L’exploration pétrolière et les projets de développement autour du lac ont été « entachés par une perturbation des modes de vie traditionnels, d’importants délais de paiement des compensations dans l’achat des terres, la dépossession de territoires et des processus de réinstallations opaques », soulignent la FIDH et Oxfam
Quelque 12 000 familles menacées d’expropriation, des écosystèmes en danger: le méga-projet pétrolier mené par le groupe français Total en Ouganda et en Tanzanie comporte des « risques majeurs », ont alerté le 10 septembre dernier des ONG internationales.
Le lancement effectif du projet est attendu avant la fin de l’année.
Dans un rapport intitulé: « Pétrole en Afrique de l’Est: les communautés en danger », la FIDH (Fédération internationale des droits de l’Homme) d’une part et Oxfam de l’autre présentent les résultats de deux études d’impact menées pendant deux ans dans les zones concernées.
Le projet, opéré par Total aux côtés des compagnies chinoise CNOOC et britannique Tullow, prévoit l’exploitation de gisements découverts en 2006 en Ouganda dans la région du lac Albert (projets Tilenga, Kaiso-Tonya), et la construction d’un oléoduc de 1 440 km passant par la Tanzanie (oléoduc d’Afrique de l’Est, East African Crude Oil Pipeline, EACOP).

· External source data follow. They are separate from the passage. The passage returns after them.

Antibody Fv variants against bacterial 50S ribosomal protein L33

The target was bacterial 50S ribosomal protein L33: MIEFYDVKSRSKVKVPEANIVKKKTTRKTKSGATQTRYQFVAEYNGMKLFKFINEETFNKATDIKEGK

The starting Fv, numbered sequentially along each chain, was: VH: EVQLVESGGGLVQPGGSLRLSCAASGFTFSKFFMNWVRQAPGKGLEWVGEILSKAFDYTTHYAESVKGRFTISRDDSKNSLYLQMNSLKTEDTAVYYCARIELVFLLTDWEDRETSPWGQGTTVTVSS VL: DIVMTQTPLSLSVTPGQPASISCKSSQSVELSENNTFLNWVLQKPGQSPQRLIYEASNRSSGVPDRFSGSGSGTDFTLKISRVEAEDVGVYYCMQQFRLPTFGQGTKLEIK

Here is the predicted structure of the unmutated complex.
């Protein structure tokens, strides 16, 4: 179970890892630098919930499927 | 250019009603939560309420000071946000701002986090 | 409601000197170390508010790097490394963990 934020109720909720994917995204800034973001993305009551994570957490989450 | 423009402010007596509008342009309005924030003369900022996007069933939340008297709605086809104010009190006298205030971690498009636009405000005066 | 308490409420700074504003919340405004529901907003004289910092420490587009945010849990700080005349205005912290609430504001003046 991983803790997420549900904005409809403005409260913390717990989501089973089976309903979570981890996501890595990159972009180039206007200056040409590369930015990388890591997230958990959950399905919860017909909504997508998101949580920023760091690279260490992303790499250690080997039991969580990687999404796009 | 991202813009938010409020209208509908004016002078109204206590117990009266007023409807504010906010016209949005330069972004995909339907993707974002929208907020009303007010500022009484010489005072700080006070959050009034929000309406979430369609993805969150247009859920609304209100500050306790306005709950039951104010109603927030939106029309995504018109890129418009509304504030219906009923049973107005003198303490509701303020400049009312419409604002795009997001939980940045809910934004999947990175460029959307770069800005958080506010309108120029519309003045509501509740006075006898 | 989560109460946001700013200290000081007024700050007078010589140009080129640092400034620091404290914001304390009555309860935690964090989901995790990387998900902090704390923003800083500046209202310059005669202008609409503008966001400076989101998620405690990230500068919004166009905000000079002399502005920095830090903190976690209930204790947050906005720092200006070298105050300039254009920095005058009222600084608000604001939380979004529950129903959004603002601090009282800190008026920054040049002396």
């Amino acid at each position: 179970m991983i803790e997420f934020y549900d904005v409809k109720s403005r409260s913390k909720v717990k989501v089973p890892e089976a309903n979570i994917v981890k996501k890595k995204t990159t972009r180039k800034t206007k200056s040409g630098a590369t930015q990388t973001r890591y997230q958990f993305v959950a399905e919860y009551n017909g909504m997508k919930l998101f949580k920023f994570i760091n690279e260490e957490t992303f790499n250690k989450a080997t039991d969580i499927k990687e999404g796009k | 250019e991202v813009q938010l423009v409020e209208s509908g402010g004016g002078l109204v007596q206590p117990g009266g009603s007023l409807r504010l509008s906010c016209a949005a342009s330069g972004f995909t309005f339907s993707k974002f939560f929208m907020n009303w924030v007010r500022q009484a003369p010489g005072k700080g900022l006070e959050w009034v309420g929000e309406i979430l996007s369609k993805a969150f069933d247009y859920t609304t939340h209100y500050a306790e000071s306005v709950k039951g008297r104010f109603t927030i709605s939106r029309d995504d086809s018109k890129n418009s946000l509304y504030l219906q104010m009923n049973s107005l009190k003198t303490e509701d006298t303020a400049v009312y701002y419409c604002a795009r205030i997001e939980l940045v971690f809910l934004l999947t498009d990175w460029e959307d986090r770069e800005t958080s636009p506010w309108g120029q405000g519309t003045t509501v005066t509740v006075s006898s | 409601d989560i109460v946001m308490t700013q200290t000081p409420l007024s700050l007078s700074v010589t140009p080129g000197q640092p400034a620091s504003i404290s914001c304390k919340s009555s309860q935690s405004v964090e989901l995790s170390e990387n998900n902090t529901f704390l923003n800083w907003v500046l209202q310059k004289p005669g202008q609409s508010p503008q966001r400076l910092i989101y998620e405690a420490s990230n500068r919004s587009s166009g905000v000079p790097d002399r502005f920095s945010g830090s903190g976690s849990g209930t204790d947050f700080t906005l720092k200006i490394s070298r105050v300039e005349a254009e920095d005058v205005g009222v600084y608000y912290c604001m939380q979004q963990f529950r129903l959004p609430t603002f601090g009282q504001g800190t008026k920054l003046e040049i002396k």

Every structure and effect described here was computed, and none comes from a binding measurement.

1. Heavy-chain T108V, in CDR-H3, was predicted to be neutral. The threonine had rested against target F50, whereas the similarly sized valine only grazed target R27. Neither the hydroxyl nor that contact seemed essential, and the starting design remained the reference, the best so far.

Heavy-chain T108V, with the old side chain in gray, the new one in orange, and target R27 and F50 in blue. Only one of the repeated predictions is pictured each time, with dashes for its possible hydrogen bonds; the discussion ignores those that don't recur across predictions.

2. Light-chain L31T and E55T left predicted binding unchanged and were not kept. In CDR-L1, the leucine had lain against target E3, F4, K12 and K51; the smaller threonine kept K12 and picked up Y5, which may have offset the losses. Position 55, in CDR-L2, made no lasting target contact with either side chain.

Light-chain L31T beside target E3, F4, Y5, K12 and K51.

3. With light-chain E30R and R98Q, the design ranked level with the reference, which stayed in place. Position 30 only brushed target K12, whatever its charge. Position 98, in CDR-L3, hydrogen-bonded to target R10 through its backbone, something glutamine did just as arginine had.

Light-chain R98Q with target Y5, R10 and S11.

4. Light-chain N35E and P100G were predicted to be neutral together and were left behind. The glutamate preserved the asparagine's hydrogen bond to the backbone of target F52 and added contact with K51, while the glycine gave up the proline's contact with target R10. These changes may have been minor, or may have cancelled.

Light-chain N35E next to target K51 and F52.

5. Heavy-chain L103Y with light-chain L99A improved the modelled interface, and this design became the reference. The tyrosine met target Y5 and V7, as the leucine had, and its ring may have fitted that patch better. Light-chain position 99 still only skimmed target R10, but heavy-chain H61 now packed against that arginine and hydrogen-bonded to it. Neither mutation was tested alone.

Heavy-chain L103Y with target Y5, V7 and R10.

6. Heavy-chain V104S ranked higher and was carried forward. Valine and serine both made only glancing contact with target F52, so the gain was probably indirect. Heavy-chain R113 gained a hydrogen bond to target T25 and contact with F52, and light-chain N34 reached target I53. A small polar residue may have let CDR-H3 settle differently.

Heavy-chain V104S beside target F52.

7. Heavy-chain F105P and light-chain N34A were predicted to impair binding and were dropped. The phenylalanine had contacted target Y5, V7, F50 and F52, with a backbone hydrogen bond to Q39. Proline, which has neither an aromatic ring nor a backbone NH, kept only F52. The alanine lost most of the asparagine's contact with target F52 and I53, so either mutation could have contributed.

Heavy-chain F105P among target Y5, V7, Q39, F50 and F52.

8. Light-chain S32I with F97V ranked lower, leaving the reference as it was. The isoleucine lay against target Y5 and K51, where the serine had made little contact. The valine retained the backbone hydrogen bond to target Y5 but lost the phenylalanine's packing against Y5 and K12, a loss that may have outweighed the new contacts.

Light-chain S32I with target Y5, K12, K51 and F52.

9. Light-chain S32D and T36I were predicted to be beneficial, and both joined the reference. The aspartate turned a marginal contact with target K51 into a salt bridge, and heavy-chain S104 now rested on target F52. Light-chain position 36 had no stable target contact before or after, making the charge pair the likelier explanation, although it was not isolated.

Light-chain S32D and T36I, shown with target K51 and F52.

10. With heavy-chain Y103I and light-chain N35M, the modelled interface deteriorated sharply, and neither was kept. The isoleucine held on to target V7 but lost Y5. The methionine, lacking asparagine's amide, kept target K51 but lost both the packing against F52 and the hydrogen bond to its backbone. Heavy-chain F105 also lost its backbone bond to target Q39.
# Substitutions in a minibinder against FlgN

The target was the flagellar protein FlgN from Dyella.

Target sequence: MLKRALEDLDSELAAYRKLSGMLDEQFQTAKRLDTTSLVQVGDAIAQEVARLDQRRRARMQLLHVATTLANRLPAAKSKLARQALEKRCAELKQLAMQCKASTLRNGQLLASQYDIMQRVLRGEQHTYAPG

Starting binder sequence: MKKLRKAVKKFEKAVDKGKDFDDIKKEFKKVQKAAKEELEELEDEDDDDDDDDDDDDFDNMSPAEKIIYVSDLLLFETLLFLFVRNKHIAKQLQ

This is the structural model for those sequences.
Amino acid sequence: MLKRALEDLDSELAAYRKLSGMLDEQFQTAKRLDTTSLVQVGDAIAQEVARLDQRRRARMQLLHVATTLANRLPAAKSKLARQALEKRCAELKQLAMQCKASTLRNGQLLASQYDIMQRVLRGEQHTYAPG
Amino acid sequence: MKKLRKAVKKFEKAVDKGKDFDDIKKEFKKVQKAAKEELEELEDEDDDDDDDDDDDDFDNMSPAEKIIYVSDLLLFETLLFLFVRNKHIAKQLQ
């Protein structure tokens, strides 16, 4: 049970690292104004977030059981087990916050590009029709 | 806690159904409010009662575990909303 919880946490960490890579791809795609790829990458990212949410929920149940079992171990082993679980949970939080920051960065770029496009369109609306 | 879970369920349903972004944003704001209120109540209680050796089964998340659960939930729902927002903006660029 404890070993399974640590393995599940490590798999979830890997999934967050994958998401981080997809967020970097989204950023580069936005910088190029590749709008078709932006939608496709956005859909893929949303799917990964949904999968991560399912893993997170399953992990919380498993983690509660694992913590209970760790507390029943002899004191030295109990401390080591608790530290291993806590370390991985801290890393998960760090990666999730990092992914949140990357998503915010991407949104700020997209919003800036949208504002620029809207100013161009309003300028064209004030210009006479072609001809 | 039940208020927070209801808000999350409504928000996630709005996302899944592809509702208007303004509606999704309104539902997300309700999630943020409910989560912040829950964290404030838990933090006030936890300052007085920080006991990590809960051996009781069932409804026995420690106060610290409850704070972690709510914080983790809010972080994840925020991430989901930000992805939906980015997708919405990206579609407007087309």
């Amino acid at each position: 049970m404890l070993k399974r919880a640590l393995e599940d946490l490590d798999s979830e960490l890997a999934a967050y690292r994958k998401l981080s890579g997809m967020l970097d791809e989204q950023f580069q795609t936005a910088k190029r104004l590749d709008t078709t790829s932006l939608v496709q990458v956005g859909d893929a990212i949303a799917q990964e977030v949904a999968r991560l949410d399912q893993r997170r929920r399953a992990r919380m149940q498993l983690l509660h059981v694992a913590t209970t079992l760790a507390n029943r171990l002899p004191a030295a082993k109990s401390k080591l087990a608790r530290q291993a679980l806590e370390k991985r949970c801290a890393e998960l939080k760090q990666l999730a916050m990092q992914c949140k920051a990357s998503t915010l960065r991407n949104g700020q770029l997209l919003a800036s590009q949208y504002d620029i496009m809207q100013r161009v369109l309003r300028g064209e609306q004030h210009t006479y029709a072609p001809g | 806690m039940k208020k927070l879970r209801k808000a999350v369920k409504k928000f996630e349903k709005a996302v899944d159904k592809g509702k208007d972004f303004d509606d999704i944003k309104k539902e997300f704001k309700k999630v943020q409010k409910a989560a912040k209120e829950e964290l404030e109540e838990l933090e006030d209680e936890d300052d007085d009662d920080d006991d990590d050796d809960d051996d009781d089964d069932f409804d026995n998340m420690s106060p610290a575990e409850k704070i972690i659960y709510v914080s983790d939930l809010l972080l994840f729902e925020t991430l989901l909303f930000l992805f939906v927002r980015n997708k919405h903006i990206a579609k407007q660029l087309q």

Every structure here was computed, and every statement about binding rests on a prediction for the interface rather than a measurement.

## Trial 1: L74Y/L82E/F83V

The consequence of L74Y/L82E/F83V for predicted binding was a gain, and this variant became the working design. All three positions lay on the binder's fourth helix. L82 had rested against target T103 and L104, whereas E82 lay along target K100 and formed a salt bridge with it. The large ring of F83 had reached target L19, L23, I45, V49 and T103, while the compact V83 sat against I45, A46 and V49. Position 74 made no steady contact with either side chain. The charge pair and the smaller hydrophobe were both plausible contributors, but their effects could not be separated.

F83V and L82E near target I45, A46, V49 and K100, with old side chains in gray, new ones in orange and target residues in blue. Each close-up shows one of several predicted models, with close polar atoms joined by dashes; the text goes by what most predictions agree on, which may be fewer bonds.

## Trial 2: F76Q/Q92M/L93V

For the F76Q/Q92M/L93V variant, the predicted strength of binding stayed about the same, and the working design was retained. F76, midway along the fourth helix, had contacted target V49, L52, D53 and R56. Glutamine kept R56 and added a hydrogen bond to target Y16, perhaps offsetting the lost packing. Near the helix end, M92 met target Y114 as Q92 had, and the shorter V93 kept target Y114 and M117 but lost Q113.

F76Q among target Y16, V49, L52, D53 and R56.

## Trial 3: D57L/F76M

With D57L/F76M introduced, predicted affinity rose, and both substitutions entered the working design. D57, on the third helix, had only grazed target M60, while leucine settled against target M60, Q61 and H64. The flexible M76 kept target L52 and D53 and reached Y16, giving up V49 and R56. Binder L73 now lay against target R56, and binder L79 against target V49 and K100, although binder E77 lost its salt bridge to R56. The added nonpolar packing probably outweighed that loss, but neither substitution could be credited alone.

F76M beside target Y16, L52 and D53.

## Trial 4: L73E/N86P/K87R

Ce projet, s’il est mené à bien, « affectera plus de 12 000 familles », a mis en garde une responsable d’Oxfam, Caroline Brodeur, lors d’une conférence de presse en ligne, déplorant que les communautés soient laissées dans l’expectative concernant la perte de leurs terres et leur relogement.
« De nombreuses personnes ont déjà été sévèrement impactées par près de 20 ans d’exploration pétrolière dans la région », souligne le rapport.
L’exploration pétrolière et les projets de développement autour du lac ont été « entachés par une perturbation des modes de vie traditionnels, d’importants délais de paiement des compensations dans l’achat des terres, la dépossession de territoires et des processus de réinstallations opaques », soulignent les ONG. La FIDH fait état d’expulsions et d’acquisitions forcées, avec de faibles compensations.
« Les entreprises provoquent des bouleversements sociaux majeurs – qui touchent particulièrement les femmes – en s’emparant de terres pour faire place au pétrole, souvent sans consultation adéquate » écrit la chercheuse de la FIDH Maria-Isabel Cubides.
En outre, le projet aura des répercussions sur « des écosystèmes extrêmement sensibles dans une région dont la biodiversité est une des plus riches au monde », souligne le rapport. En Ouganda notamment, les gisements de pétrole sont situés au sein de plusieurs réserves naturelles, l’un d’eux s’étend jusque dans les Murchison Falls, le plus grand parc national du pays.
Dans une réaction transmise à l’AFP, Total a rejeté certaines des « allégations » contenues dans le rapport, notamment concernant les pressions sur des activistes, mais s’est dit déterminé à « poursuivre le dialogue utile » avec les ONG et les communautés, et à prendre en compte certaine de leurs recommandations.
Le géant pétrolier et gazier assure dialoguer avec la FIDH et Oxfam depuis plus d’un an et avoir même contribué à l’élaboration des rapports.
« Total est engagé auprès des communautés depuis le début des projets et accueille favorablement, dans plusieurs domaines, les recommandations des rapports, qui pour certaines avaient déjà été engagées et pour d’autres feront l’objet d’un travail d’analyse quant à leur faisabilité et leur mise en oeuvre », indique le groupe.
Total est déjà attaqué en justice en France par six ONG qui l’accusent de ne pas prendre en compte les impacts du projet sur les populations et l’environnement. Le tribunal de commerce de Nanterre, en banlieue parisienne, doit se prononcer le 28 octobre.